Strange signals continue to emanate from the Privatisation Commission (PC). One gets the feeling as if the Chairman PC feels that the world is against him and he is on some kind of a self-assigned holy mission. Statements to the effect that he is not going to wait for or perhaps re-think vision for anyone is not mature behavior and losing one’s cool at briefings on television talk-shows does not help either. On one such talk-show was disappointed to hear him say things like, on why he needs no help in learning more about good corporate governance (assuming he knows it all); how he is working without any remuneration and sacrificing ‘lakhs and crorers’ which he could have earned otherwise working as a professional in the corporate world; and how anyone moaning about transparency or conflict-of-interest at the PC can just take his case to the top 500 corporations of the world for them to ascertain the quality of work in his organization, as all such notions sound rather childish and extremely un-professional. He needs to remember that these are public’s assets he is trying to sell and at the end of the day he is answerable to the people of Pakistan for any wrong sale of assets that rather have been retained than sold off!

Also, what will help PC’s cause is if it takes into account that its ambit is not limited to mere ‘selling’. The concept of privatization is in fact a much broader canvas which simultaneously takes into account optimizing government’s returns and retaining its healthy foot-print in the corporate world. And this in a manner that helps leadership in meeting national social objectives and discharging good governance by maintaining market equilibriums, ensuring equitable distribution of resources and growth, and last but not least, by harnessing partnering private sector entrepreneurial skills in achieving management efficiencies. All this requires vision, planning and formulating a long-term strategy. The 2000 Privatization Ordinance that they keep referring to as their ‘Bible’, is by the way a Musharraf era document, the mentor of which is ironically being tried for treason! The economic philosophies, post 2008 financial crisis, have undergone a paradigm shift and so has the thinking on the phenomenon of privatization. Under the new rules of globalization the earlier simplistic notion citing ‘states should not be in the business of running businesses’, is increasingly being shunned both by the developed and the developing world to instead opt for options on the need for public companies to build value for the long term.

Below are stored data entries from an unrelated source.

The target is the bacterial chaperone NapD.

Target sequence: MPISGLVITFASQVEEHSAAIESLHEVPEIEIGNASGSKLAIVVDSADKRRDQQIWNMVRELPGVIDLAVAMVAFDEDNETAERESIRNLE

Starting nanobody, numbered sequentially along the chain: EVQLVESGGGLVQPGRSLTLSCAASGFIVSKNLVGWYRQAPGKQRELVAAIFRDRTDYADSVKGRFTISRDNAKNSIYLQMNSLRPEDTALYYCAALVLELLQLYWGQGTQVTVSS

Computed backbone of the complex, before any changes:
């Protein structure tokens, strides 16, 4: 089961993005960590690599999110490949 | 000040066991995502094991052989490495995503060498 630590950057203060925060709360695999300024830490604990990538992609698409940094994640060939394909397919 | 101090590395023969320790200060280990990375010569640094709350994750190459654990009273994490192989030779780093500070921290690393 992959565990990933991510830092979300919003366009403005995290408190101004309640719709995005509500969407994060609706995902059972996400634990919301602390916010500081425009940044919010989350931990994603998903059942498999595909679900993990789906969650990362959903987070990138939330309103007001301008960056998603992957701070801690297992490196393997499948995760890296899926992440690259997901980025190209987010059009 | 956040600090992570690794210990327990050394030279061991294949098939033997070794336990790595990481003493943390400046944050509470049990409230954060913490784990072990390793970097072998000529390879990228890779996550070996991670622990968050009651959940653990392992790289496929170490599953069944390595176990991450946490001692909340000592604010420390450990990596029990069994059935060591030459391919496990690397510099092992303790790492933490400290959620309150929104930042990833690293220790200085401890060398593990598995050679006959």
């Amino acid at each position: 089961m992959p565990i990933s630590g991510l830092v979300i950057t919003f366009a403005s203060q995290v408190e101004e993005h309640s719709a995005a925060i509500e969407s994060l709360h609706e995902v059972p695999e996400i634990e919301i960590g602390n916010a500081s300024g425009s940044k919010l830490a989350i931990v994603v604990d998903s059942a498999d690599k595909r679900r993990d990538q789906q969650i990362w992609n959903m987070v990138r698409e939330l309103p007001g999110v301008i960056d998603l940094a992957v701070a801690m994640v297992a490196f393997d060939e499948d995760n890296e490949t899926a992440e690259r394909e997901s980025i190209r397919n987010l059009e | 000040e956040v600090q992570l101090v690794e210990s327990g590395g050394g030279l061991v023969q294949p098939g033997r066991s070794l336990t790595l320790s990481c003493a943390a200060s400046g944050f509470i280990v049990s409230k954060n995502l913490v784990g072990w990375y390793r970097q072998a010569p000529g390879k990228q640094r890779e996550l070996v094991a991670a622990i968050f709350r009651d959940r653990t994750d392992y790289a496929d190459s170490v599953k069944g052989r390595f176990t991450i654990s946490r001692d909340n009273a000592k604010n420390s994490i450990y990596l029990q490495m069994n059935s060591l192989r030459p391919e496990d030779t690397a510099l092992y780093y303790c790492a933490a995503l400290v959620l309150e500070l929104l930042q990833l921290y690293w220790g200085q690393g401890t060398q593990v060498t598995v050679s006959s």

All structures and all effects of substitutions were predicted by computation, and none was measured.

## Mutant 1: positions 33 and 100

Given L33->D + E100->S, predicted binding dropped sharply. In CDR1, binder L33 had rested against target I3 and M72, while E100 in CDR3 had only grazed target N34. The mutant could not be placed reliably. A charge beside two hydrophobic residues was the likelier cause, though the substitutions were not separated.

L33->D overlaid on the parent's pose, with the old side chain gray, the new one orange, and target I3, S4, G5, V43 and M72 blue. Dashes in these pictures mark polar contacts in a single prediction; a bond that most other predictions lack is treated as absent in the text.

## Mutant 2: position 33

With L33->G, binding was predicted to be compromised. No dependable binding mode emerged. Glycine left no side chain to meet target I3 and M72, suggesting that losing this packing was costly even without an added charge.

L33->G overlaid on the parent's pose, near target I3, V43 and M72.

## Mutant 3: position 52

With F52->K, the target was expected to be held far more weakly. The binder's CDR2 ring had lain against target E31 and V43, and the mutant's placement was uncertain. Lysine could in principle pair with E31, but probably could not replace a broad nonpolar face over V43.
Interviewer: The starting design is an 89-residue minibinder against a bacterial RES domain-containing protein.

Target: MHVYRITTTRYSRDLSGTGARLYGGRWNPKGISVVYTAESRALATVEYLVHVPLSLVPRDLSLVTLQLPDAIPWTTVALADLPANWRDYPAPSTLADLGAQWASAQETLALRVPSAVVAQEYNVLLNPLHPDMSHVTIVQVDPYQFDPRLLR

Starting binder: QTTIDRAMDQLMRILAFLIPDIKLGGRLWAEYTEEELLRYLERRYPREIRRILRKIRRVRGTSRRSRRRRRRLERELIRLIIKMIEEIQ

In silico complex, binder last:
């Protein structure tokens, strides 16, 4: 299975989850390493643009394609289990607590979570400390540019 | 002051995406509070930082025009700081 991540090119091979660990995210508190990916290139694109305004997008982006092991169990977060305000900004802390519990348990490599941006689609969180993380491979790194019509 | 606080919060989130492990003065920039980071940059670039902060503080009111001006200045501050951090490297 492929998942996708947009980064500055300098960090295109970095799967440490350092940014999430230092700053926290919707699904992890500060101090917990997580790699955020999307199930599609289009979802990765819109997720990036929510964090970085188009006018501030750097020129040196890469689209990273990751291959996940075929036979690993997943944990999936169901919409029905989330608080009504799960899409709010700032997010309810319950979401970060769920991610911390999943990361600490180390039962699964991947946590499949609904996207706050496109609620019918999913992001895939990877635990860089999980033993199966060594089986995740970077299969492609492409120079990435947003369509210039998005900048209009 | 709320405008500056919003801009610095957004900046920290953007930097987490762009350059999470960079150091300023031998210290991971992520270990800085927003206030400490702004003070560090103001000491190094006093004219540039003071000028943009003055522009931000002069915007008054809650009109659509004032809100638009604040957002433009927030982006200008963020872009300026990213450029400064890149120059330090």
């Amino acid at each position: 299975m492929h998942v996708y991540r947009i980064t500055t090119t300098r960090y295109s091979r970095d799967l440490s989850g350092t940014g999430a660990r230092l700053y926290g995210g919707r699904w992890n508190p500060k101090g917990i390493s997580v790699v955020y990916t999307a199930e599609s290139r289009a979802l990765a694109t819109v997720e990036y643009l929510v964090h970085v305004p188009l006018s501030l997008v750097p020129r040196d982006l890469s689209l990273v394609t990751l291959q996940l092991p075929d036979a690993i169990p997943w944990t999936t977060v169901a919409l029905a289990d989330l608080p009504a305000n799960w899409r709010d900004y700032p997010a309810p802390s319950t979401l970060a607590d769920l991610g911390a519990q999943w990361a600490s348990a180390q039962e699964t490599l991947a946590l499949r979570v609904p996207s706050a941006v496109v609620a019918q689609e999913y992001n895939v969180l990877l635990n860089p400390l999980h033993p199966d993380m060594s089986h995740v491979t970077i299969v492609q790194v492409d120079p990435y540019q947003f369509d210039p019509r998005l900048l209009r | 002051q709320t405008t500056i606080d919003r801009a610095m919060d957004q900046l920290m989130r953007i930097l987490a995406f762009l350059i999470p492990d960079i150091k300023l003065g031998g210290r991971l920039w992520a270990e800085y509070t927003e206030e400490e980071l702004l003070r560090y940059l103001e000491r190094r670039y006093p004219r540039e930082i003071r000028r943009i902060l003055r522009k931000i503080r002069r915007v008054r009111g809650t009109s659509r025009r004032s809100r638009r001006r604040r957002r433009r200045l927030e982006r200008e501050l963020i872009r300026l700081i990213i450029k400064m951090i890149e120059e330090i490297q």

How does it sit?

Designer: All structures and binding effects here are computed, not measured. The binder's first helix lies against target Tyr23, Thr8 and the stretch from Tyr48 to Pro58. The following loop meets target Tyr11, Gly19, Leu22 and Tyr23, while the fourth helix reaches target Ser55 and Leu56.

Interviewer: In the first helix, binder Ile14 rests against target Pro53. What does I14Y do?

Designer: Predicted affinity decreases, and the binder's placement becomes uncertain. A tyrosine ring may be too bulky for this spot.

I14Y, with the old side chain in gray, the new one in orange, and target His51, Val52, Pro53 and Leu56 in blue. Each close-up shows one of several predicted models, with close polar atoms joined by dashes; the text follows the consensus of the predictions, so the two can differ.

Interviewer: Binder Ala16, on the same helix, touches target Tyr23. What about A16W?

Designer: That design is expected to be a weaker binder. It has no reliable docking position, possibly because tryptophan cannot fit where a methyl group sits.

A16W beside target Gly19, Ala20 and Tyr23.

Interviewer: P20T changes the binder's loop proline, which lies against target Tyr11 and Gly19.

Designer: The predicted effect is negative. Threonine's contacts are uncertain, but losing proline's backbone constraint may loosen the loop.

In fact, since the state enterprises have to balance multiple functions other than just profit making, they are these days being increasingly encouraged to focus their new capital investments mainly on the long term. Meaning, they should not merely be seeking short term objectives, but instead be endeavoring to: a) Define long-term objectives and risk appetite, and then go on to invest accordingly. The managements should set a multiyear time frame for creating value, decide how much underperformance they can tolerate in the short term, and then align their investments and performance benchmarks with this agenda, b) Demand long-term metrics from respective governments. Implying that governments should seek to obtain and analyze data that indicate a company’s long-term role and health rather than just focusing on quarterly or annual results, and c) Structure institutional governance to support a long-term approach. Emphasizing that state enterprises must have competent board members committed to investing and structuring the organization for the long haul, as well as formulating policies and mechanisms to translate this philosophy into action.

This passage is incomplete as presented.